“A arte é perigosa. Mas o artista é
profundo. Dá à sua alma algo de
novo(...) Se você é fraco pode mor
rer...”
Dario Argento
Não adianta querer mudar o mundo, se não cumprimentas teu vizinho...
Não adianta querer mudar o mundo, sendo o que és para ti mesmo, não para o conjunto, o sentido ético-plural-comunitário de existires para um humanismo de resultados...
Não adianta querer mudar o mundo, vivendo para si, pensando como um ególatra no teu prazer, no teu sucesso, não nos miseráveis da rua de amargura da falência neoliberal de uma terceirização neoesclavagista...
Não adianta querer mudar o mundo, estando aí no seu puxadinho pequeno-burguês de contemplares o próprio umbigo, enquanto os fracos e oprimidos – os órfãos do fim das utopias e de algumas insaradas ideologias – estão entregues ao amoral lucro-nojo dos insensíveis que não vêem os históricos muros dos podres poderes de um capitalhordismo de muito ouro e pouco pão...
Não adianta tantos quereres. Olha bem pra ti, o que és, quando és? Sentado no trono do teu apartamento como cantou o artista, dando bom dia ao sonrisal das conquistas pífias, chorado sobre deleites derramados e tirando ouro do nariz empinado. Santa hipocrisia histérica...
Não, não adianta querer mudar o mundo, se não mudas a ti, teus familiares, amigos, vizinhos, colegas de trabalho, colegas de estudo, e ficas aí enfurnado numa toca de ratinho querendo rugir para um leão que se mostra nu, te devora a saúde de sedentário, o salário informal, a estética gabiru, a aposentadoria-vergonha dilapidada por agiotas emboabas banqueiros que reproduzes pelo consumo de personalidade que és, quando és alguma coisa parecido com gente...
Não adianta querer mudar o mundo, se não enxergas o óbvio ululante, pois que caminhas para o caos, a corda e o abismo, quando pensas que estás certo e fazes parte do antro de escorpiões de te nutre, e no entanto, como um bobo, gritas contra tudo e contra todos, não tendo moral para isso, já que quem vota em ladrão é ladrão também, ladrão de sua própria cidadania inclusive...
Choras, ris, votas como uma marionete, como um bobo da corte, o manietado garçom da santa ceia, o homo sapiens que está cego pela conquista das aparências, mas perdeste o senso, não vês os paradoxos, os contrastes sociais, os desempregados, os que nem têm um espaço nas favelas verticais, porque o contrabando informal viça e as máfias governam os governos...

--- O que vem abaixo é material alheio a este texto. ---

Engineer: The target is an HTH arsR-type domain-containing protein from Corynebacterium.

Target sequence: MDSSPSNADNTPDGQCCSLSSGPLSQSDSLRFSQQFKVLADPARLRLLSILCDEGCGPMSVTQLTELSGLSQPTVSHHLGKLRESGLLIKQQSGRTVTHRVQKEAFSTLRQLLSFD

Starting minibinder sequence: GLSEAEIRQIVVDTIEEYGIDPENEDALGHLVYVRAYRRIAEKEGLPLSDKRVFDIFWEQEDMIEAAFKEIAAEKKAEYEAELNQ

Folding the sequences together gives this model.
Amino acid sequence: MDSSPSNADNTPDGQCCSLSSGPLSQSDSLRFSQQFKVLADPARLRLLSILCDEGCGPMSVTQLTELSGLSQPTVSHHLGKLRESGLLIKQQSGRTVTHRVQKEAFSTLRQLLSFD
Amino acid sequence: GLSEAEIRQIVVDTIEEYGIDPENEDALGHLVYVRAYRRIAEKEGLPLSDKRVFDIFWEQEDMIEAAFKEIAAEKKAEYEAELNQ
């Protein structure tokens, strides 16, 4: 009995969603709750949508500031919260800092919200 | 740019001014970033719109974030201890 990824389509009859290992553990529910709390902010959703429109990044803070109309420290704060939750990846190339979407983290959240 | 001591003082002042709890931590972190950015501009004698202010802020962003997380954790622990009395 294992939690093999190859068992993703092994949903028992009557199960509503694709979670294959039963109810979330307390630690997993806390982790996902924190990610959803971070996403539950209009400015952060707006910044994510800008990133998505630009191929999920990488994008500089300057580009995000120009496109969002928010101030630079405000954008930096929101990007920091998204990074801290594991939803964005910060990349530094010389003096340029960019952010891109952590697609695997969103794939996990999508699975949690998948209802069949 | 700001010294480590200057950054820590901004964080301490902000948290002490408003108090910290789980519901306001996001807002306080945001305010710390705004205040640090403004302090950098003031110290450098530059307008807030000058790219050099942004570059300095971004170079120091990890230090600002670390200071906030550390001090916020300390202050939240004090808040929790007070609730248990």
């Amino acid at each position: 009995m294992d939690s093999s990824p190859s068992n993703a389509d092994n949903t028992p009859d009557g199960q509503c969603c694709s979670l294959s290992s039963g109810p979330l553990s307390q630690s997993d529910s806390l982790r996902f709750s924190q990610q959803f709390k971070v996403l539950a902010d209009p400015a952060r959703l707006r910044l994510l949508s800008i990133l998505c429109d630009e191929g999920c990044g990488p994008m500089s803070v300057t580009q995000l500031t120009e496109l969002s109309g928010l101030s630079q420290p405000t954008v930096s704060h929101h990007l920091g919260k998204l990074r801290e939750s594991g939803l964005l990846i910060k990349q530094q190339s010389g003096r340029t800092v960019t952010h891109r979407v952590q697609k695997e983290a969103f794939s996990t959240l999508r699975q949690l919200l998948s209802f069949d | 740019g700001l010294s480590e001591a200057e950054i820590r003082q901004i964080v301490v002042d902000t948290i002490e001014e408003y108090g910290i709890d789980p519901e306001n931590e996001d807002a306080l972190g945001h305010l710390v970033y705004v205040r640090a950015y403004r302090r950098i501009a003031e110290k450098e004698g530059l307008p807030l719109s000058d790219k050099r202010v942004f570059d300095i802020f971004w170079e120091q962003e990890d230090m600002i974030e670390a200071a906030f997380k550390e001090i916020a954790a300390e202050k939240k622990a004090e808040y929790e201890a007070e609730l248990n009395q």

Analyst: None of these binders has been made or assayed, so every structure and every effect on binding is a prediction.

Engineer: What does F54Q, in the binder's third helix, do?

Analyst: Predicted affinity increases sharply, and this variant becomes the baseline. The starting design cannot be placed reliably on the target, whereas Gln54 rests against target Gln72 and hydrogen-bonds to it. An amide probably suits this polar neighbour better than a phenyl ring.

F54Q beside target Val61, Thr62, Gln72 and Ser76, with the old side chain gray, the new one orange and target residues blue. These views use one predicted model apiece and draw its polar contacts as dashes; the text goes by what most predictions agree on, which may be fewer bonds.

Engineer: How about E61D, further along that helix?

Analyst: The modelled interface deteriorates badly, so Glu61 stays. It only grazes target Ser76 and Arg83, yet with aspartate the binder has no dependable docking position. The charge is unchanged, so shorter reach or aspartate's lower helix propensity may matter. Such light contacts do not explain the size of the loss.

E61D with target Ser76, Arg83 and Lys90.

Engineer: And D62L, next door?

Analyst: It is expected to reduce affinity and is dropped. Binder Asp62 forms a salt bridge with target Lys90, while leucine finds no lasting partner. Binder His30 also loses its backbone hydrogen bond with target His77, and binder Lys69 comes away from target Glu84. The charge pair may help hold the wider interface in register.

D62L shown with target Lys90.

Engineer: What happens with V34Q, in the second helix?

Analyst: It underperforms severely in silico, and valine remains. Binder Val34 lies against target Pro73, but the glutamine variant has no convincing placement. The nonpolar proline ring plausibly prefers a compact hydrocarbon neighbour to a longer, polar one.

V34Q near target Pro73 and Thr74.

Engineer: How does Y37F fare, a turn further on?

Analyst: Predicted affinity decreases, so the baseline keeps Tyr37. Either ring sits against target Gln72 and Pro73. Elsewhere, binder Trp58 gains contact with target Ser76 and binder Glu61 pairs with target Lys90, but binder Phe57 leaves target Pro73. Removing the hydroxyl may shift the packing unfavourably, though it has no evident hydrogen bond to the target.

Comes mortadela e arrotas peru, enquanto o bonde da história passa, a carroça do século está atolada numa falsa mudança pós-Nova Era (o verniz novo para tudo continuar como está), e és um produto na infâmia de um novo tempo que já se assoma desprezando os coitados de sempre, aqueles que não têm o calibre de um dígito na estatística do crédito...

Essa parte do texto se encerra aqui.